Des expériences originales :


1. Les États-Unis, pionniers des maladies rares déploient un effort de facilitation de la recherche
Via la Food and Drug Administration (FDA), l’autorité de régulation américaine du médicament. Ils se sont dotés d’un programme de financement des essais cliniques « maladies rares » et, depuis 2012, d’un processus d’enregistrement accéléré pour les maladies ultra-rares. Toujours en 2012, les National Institutes of Health (NIH), les institutions gouvernementales des États-Unis qui s’occupent de la recherche médicale et biomédicale, ont lancé un projet de registre global pour les maladies rares, mettant à disposition un système simple et peu coûteux de développement de registre spécifique pour une maladie rare donnée. Par ailleurs, les NIH soutiennent très activement la recherche thérapeutique pour les maladies rares.

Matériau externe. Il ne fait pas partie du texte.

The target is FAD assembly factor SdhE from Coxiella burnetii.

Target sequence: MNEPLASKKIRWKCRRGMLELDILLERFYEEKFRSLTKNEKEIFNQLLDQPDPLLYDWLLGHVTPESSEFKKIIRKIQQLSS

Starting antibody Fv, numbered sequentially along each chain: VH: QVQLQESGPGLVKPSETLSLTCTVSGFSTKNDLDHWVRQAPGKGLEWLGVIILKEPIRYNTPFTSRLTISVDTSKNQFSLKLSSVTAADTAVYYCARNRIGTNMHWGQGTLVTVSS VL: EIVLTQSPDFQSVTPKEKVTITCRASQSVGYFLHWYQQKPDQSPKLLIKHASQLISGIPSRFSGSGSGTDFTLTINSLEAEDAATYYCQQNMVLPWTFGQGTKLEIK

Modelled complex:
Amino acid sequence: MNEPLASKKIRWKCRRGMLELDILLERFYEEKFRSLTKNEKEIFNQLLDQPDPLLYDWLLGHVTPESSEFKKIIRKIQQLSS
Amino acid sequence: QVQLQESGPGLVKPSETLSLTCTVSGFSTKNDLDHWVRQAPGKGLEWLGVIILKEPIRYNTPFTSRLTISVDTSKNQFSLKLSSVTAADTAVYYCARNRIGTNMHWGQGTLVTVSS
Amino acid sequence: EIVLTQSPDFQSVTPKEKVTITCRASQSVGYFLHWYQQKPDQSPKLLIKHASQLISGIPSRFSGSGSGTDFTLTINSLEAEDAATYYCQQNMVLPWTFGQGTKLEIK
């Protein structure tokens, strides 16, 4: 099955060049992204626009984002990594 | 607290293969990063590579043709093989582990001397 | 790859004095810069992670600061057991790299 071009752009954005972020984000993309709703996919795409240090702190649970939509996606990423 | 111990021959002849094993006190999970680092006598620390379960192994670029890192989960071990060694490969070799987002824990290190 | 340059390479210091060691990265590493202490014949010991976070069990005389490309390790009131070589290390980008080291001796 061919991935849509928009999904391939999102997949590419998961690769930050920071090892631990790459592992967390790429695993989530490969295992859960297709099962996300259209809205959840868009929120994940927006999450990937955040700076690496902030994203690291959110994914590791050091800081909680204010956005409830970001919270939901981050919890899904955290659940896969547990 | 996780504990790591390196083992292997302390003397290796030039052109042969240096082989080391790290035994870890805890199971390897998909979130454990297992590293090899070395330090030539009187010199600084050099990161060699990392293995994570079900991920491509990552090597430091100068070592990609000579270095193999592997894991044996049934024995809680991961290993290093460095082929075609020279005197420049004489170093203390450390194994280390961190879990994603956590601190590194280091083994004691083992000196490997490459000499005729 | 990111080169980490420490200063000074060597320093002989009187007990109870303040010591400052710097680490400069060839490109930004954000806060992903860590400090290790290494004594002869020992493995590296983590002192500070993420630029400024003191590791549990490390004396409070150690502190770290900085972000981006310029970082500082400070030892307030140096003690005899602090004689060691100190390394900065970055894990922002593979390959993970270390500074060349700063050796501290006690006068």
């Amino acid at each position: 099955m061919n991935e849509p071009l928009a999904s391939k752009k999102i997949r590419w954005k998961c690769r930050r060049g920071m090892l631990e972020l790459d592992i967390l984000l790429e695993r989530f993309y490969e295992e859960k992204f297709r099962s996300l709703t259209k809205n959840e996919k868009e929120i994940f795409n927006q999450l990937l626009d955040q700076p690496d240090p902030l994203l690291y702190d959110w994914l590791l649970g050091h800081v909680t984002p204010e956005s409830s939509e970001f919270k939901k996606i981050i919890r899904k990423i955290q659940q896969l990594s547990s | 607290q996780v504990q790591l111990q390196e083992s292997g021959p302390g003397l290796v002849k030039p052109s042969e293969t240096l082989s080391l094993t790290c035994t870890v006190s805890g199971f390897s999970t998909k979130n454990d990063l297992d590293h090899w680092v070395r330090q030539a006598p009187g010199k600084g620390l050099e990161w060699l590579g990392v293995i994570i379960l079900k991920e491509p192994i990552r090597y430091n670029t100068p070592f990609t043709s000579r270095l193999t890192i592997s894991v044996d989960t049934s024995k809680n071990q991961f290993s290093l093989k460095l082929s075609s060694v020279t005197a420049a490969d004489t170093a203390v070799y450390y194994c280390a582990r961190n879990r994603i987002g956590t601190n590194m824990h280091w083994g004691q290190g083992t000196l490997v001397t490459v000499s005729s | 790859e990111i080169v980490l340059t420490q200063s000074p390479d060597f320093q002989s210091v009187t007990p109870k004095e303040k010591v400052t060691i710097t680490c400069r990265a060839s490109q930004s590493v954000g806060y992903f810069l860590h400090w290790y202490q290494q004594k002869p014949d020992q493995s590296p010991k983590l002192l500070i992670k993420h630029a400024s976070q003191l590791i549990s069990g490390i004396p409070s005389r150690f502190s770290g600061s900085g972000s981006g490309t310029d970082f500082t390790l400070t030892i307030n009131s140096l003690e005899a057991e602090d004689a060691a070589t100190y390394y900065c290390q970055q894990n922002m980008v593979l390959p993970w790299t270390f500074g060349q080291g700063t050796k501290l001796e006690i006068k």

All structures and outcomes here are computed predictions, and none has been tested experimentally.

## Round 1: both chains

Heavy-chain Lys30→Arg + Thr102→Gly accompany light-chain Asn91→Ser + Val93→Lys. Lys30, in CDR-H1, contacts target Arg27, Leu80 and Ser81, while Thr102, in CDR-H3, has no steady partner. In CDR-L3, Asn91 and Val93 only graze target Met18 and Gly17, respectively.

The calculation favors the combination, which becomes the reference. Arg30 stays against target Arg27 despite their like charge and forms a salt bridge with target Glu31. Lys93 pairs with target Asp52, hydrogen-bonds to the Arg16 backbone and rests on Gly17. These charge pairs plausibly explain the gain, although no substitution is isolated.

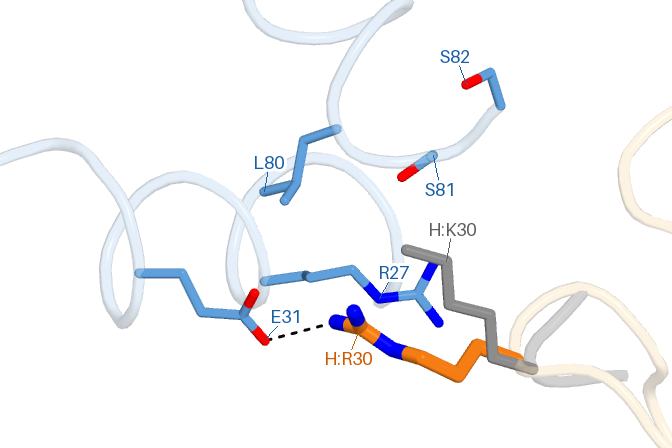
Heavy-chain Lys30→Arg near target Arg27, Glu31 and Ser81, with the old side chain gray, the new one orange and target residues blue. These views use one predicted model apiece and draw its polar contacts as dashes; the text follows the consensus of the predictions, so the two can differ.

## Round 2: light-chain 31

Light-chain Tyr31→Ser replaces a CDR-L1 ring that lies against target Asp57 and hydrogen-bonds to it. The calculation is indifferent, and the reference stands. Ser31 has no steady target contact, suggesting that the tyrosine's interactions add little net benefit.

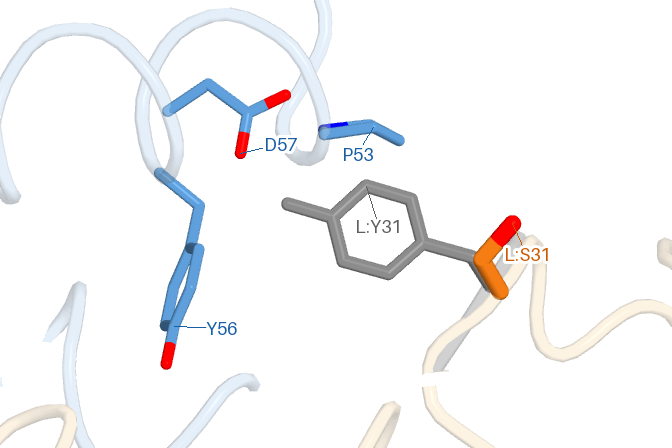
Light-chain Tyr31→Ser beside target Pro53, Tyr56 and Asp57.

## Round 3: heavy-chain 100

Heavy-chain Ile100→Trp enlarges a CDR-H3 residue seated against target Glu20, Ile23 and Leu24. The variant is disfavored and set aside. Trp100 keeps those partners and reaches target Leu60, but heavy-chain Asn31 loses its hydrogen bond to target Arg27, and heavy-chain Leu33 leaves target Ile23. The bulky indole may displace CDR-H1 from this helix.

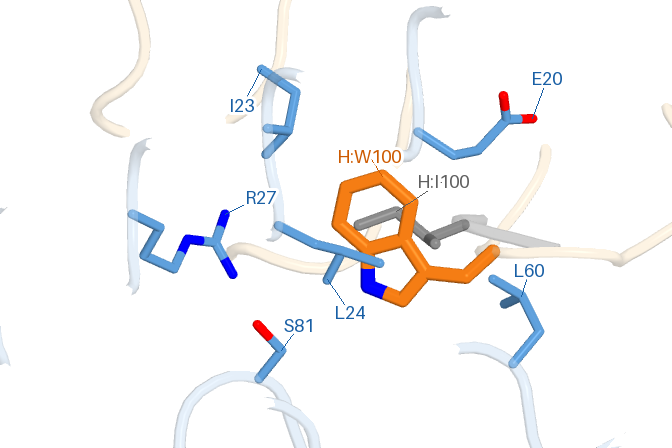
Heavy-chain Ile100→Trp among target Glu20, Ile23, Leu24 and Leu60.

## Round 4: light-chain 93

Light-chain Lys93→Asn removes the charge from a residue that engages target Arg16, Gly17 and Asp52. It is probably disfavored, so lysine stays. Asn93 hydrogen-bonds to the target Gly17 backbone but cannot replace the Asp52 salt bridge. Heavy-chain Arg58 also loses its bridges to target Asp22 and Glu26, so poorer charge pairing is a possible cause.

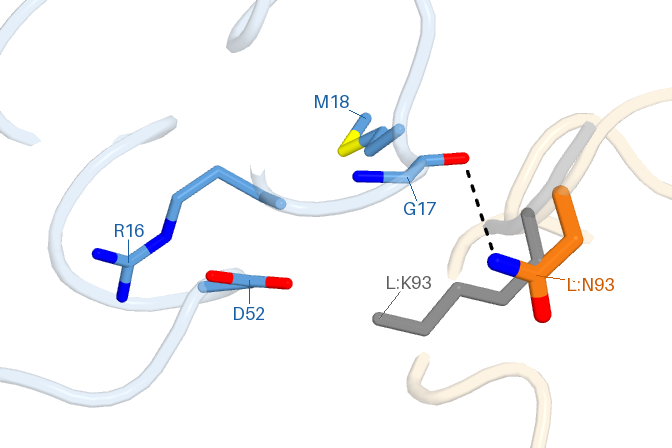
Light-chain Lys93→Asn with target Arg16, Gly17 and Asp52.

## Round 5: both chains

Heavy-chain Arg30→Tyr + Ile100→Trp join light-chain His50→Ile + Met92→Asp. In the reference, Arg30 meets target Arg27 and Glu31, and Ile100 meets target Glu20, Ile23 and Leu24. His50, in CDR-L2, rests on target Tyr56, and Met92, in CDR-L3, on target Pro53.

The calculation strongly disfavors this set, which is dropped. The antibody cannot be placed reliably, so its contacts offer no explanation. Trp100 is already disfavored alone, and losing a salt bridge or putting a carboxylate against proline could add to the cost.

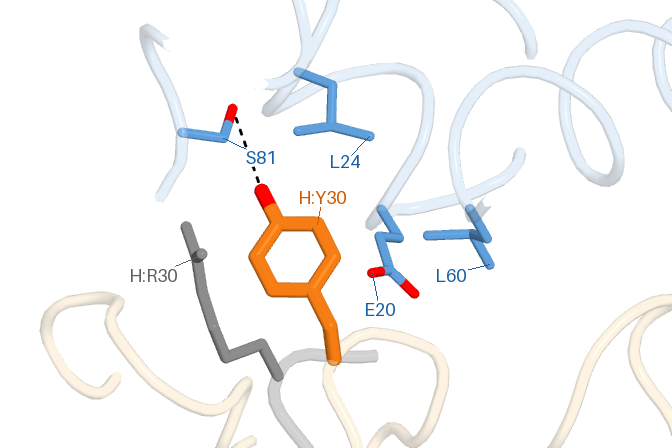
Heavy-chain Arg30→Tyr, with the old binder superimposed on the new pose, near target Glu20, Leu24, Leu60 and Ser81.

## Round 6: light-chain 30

2. Le Japon en quête d’un système idéal
Le Japon a développé une politique très active pour un sous-groupe de 56 maladies rares (les Nambyo diseases) depuis 1972. La recherche sur ces maladies est financée par le gouvernement et les soins sont gratuits pour les malades. Les données épidémiologiques sont collectées et analysées. Ce système quasi-idéal peut difficilement être étendu à l’ensemble des maladies rares en raison de son coût élevé, mais ses résultats n’en demeurent pas moins intéressants à étudier.


3. L’Europe mise sur le codage pour un meilleur partage des données
La Commission européenne soutient activement le codage des maladies rares, solution la efficace pour accéder à des données de consommation de soins en vie réelle et à des données épidémiologiques en général. La Commission européenne et les Etats membres ont recommandé en 2014 d’utiliser le code ORPHA en du code CIM10 pour coder les diagnostics. Par ailleurs, la Commission européenne soutient la collaboration entre Agences d’évaluation technologique pour l’évaluation commune de la valeur ajoutée clinique des nouveaux produits de santé.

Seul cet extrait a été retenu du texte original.